The creation of the Family Resource Room is one of many projects the March of Dimes has initiated at the Health Center, along with a variety of support activities for parents and siblings, and dissemination of new educational materials for parents and family members.
In Connecticut, the March of Dimes Family Support Project is funded by the NewAlliance Foundation.
“We are very proud to be part of this initiative to help parents during a difficult, highly emotional time,” said Kim Healey of the NewAlliance Foundation, during the dedication.
For the Family Resource Room, with support from the Health Center, the March of Dimes refurbished a room just across the hall from the intensive care nursery.
It is complete with comfortable furniture, a microwave oven, a refrigerator, TV and DVD player, laptop computer, books for young siblings, and more. Everything in the room was made possible by in-kind gifts and donations.
“This is a special place where parents can take a deep breath, check their e-mail, prepare a meal, or just relax and compose their thoughts for a few moments,” says Jeanne Lattanzio, the family support specialist who coordinates the March of Dimes program at the Health Center.
Lattanzio says parents spend as much time as they possibly can by their babies’ bedsides.
“Some parents don’t even like to go one floor up to the cafeteria,” she says.

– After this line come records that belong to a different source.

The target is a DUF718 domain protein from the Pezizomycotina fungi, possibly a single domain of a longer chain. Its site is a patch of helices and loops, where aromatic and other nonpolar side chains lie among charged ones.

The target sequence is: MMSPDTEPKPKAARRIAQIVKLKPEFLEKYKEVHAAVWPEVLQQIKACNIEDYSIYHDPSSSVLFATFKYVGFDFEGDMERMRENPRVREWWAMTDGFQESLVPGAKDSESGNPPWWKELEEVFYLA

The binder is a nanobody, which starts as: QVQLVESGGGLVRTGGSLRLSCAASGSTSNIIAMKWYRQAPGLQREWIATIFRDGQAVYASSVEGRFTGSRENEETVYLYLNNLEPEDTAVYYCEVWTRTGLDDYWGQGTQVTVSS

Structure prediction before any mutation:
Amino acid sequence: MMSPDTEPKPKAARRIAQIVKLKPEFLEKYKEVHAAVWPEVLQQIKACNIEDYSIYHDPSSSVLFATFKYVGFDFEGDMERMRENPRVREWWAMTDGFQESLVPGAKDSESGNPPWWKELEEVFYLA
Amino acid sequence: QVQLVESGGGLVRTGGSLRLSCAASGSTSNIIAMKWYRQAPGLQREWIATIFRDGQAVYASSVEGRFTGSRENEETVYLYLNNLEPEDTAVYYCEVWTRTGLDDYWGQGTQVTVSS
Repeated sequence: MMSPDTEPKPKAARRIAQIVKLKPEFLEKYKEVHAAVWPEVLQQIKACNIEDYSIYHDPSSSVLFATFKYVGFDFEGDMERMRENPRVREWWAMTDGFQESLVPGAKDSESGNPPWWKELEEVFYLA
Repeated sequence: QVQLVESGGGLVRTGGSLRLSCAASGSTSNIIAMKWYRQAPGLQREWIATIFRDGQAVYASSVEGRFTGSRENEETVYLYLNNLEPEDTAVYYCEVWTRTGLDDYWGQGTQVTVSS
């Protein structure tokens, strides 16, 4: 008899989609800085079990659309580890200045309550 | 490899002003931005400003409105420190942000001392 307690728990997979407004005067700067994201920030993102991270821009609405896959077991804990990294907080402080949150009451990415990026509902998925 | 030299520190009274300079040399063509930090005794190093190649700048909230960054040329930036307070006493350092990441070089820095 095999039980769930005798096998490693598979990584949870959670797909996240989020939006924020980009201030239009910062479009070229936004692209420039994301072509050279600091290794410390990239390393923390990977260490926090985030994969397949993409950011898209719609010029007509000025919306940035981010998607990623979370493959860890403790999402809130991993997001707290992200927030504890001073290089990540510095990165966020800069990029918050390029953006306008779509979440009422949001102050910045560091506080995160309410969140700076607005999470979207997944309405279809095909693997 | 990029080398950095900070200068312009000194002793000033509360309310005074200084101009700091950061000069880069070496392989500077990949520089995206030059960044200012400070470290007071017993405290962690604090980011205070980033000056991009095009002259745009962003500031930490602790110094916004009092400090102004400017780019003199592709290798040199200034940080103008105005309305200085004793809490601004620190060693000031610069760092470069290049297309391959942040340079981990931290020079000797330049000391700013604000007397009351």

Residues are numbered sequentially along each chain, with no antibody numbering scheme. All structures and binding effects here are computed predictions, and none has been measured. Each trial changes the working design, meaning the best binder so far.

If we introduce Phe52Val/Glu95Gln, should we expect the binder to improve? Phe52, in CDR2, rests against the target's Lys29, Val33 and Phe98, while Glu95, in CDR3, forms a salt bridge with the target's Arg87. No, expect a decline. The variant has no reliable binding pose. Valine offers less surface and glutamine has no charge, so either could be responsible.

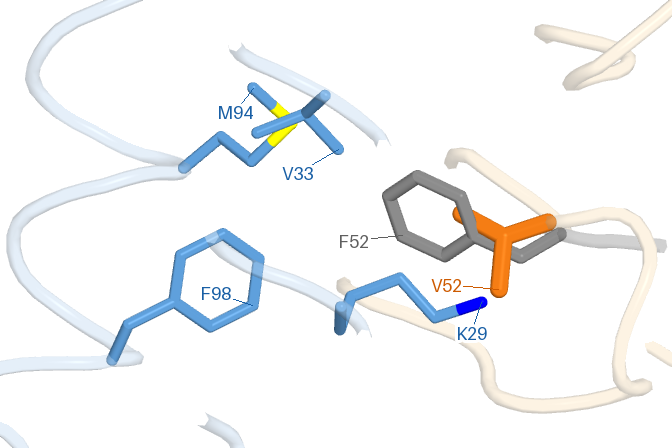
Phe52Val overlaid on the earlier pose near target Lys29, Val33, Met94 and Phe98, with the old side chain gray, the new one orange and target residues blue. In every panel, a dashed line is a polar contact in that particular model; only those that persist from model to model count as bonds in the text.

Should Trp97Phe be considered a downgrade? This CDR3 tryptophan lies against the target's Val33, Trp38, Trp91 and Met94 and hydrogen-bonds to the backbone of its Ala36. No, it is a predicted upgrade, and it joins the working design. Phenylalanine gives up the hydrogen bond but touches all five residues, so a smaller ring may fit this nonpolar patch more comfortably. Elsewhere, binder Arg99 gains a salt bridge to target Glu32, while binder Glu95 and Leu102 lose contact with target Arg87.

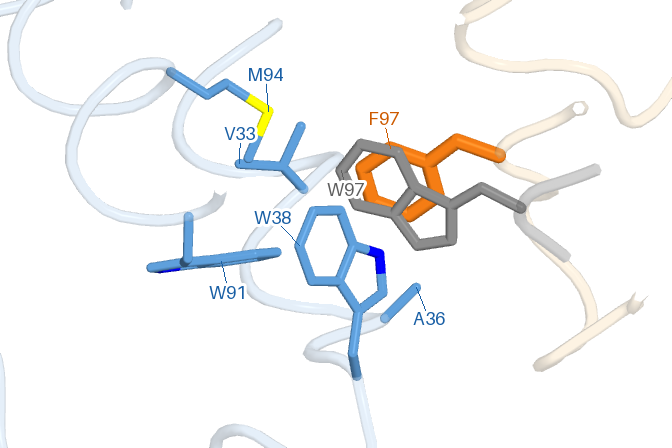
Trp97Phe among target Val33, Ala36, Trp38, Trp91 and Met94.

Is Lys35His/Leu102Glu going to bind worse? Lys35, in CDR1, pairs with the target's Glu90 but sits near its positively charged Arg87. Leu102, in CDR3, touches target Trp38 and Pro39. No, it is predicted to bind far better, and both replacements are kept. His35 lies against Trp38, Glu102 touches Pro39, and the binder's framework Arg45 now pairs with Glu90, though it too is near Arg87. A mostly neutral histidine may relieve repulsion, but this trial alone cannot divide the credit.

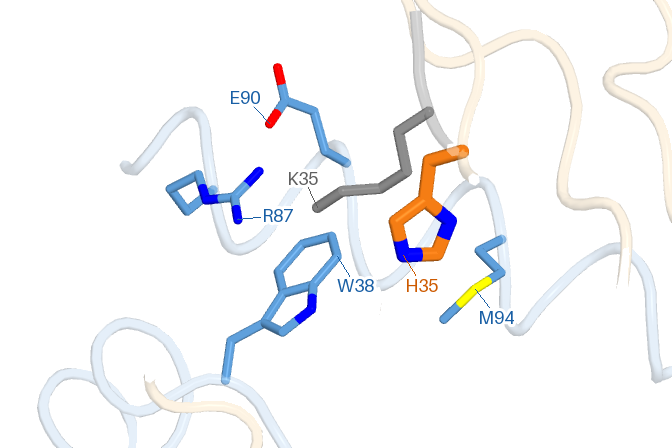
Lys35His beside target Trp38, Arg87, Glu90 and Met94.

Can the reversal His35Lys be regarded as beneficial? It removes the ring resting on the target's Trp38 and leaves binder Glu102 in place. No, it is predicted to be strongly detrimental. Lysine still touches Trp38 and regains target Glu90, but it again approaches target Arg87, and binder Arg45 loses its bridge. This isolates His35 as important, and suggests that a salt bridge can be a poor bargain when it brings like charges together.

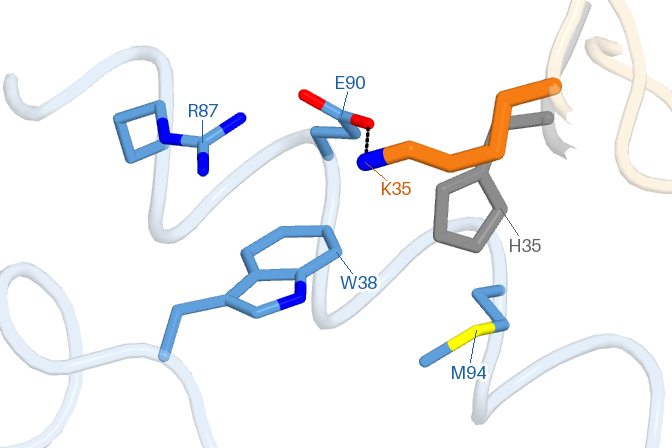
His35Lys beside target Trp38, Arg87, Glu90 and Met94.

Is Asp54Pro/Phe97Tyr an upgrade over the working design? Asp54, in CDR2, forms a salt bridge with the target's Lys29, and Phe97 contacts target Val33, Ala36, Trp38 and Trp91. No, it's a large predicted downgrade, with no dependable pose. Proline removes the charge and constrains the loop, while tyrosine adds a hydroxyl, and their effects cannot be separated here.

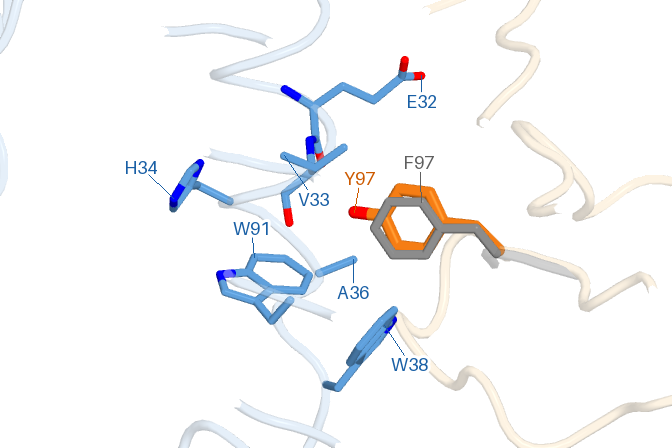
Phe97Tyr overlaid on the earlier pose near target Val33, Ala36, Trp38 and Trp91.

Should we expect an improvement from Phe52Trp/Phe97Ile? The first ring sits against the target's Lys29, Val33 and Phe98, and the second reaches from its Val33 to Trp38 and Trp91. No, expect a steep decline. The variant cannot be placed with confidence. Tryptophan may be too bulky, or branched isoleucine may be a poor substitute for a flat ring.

“They want to be with the baby at all times. That’s why we are so pleased to have a place just for them – and it’s only steps away from the nursery.”
The NICU at the Health Center, now in its 31st year, provides care for more than 500 babies every year.
It has long served as the newborn regional referral center for northern Connecticut.
Babies are transported to UConn not only from all over Connecticut, but also from surrounding states.
Providing support for families is a top priority for NICU staff, and there are special rooms where parents can sleep in the unit, in addition to the new Family Resource Room.